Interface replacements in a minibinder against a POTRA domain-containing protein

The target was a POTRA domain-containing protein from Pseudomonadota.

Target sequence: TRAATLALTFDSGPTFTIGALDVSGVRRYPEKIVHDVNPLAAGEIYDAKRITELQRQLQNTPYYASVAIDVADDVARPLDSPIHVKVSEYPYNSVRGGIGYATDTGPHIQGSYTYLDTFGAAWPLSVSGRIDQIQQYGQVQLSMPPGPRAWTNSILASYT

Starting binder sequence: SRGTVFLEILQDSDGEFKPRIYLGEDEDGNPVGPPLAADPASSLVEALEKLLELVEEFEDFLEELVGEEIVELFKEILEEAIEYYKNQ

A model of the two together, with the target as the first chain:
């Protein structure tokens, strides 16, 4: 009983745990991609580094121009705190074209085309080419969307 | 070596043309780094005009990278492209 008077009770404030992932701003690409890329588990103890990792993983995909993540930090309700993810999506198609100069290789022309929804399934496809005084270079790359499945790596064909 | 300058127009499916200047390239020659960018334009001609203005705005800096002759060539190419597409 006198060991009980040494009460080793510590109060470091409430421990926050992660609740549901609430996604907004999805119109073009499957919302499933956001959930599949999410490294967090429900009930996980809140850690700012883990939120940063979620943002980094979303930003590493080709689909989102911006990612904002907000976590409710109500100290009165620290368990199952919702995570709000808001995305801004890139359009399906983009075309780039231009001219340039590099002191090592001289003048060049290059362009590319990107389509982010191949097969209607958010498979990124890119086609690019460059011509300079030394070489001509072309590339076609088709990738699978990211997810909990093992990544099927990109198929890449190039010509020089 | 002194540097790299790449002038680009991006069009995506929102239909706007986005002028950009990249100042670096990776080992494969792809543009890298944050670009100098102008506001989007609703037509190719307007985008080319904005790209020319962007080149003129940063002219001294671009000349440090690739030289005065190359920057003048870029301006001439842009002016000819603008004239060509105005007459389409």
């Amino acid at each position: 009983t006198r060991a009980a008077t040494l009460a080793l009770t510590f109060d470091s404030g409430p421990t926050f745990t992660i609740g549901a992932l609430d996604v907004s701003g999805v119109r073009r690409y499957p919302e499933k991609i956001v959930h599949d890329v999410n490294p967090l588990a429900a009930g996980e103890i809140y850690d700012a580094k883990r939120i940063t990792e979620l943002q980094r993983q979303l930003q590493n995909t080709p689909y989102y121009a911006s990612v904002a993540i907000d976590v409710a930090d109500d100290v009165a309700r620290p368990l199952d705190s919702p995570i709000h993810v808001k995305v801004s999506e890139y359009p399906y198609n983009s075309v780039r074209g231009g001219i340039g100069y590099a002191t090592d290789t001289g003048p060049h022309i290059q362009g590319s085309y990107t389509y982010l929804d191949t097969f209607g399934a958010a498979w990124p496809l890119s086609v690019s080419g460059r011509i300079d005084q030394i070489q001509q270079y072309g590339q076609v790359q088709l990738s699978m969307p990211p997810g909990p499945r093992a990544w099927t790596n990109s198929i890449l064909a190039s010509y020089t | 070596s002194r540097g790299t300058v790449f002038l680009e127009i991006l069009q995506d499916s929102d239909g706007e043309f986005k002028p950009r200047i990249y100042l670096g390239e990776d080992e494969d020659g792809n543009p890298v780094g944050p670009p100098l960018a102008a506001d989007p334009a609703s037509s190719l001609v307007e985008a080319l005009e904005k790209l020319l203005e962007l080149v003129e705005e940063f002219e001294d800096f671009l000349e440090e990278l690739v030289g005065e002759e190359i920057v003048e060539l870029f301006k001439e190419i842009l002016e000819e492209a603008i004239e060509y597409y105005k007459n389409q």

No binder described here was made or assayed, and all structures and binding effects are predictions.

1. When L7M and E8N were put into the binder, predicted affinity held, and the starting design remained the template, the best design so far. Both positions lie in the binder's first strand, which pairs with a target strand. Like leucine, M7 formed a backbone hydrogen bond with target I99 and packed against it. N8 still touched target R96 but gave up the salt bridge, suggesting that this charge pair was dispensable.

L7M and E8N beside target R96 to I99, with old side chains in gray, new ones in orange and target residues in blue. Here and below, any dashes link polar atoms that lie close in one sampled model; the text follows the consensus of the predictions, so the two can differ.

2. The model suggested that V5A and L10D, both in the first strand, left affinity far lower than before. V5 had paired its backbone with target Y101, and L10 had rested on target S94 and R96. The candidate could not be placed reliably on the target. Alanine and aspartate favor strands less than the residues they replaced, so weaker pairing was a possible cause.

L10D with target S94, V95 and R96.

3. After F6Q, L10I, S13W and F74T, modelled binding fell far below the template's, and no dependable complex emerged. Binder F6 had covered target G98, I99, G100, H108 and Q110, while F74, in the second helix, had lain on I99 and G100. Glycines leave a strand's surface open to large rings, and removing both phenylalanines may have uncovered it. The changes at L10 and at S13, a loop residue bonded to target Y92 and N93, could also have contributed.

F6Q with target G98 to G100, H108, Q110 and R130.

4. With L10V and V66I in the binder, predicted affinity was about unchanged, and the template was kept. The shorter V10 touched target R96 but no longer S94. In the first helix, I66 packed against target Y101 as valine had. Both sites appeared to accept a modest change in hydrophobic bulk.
··········
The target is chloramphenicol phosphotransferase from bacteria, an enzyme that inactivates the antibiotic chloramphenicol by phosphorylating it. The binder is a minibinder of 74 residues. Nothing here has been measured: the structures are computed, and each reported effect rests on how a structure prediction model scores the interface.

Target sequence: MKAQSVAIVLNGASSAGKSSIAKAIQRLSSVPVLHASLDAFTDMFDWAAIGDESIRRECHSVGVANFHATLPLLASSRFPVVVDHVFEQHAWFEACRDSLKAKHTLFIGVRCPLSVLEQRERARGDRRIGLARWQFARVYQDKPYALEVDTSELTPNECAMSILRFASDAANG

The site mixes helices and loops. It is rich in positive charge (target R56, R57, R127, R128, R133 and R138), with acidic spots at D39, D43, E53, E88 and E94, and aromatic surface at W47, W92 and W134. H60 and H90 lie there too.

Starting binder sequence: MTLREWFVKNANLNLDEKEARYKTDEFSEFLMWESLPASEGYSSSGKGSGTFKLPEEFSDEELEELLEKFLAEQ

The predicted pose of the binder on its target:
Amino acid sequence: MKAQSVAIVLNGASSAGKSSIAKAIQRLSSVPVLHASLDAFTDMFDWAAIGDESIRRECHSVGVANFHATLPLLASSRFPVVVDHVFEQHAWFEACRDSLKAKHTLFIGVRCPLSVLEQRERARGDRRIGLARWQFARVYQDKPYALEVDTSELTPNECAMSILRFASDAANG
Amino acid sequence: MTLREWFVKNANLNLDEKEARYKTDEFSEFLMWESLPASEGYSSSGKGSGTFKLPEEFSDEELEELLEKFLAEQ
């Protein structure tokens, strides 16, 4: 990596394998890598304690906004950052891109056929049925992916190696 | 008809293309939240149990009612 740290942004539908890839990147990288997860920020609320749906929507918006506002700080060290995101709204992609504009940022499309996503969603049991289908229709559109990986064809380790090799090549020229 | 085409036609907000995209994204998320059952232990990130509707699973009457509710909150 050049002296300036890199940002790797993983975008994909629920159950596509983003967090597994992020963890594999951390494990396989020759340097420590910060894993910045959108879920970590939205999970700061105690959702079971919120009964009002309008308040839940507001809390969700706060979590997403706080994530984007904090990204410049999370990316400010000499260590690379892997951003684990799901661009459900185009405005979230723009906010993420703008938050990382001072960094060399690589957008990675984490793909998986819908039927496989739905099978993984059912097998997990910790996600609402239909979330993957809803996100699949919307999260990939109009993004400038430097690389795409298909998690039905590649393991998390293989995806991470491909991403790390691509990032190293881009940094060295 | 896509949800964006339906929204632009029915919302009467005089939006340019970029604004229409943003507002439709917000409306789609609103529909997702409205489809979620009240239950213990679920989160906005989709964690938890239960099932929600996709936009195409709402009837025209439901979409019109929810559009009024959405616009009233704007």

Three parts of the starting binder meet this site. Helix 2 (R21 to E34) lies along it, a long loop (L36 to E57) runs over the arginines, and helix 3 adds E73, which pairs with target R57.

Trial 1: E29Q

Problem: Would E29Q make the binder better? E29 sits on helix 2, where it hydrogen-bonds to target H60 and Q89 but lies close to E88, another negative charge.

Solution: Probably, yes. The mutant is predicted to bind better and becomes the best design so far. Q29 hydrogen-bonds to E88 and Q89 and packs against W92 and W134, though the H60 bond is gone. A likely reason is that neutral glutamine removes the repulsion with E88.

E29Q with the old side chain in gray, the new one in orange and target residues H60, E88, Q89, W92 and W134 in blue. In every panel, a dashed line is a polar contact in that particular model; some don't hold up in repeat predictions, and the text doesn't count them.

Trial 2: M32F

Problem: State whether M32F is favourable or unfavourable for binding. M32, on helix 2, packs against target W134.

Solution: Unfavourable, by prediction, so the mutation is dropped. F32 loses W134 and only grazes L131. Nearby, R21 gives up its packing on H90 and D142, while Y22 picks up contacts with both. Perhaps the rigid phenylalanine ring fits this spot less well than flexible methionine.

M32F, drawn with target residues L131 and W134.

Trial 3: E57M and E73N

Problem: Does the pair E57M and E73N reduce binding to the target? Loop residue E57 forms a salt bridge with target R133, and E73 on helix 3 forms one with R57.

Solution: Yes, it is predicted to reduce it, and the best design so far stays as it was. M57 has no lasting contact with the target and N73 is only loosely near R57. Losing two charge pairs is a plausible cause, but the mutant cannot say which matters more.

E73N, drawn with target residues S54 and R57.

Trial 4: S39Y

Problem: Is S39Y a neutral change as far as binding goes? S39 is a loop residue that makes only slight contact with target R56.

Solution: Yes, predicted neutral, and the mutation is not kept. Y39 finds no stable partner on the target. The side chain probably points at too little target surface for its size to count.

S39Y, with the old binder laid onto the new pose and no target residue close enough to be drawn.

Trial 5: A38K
··········
Starting at the line that has "L10D with target S94, V95 and R96." and ending at the line that has "3. After F6Q, L10I, S13W", please write out the lines above exactly, leaving out all others.

L10D with target S94, V95 and R96.

3. After F6Q, L10I, S13W and F74T, modelled binding fell far below the template's, and no dependable complex emerged. Binder F6 had covered target G98, I99, G100, H108 and Q110, while F74, in the second helix, had lain on I99 and G100. Glycines leave a strand's surface open to large rings, and removing both phenylalanines may have uncovered it. The changes at L10 and at S13, a loop residue bonded to target Y92 and N93, could also have contributed.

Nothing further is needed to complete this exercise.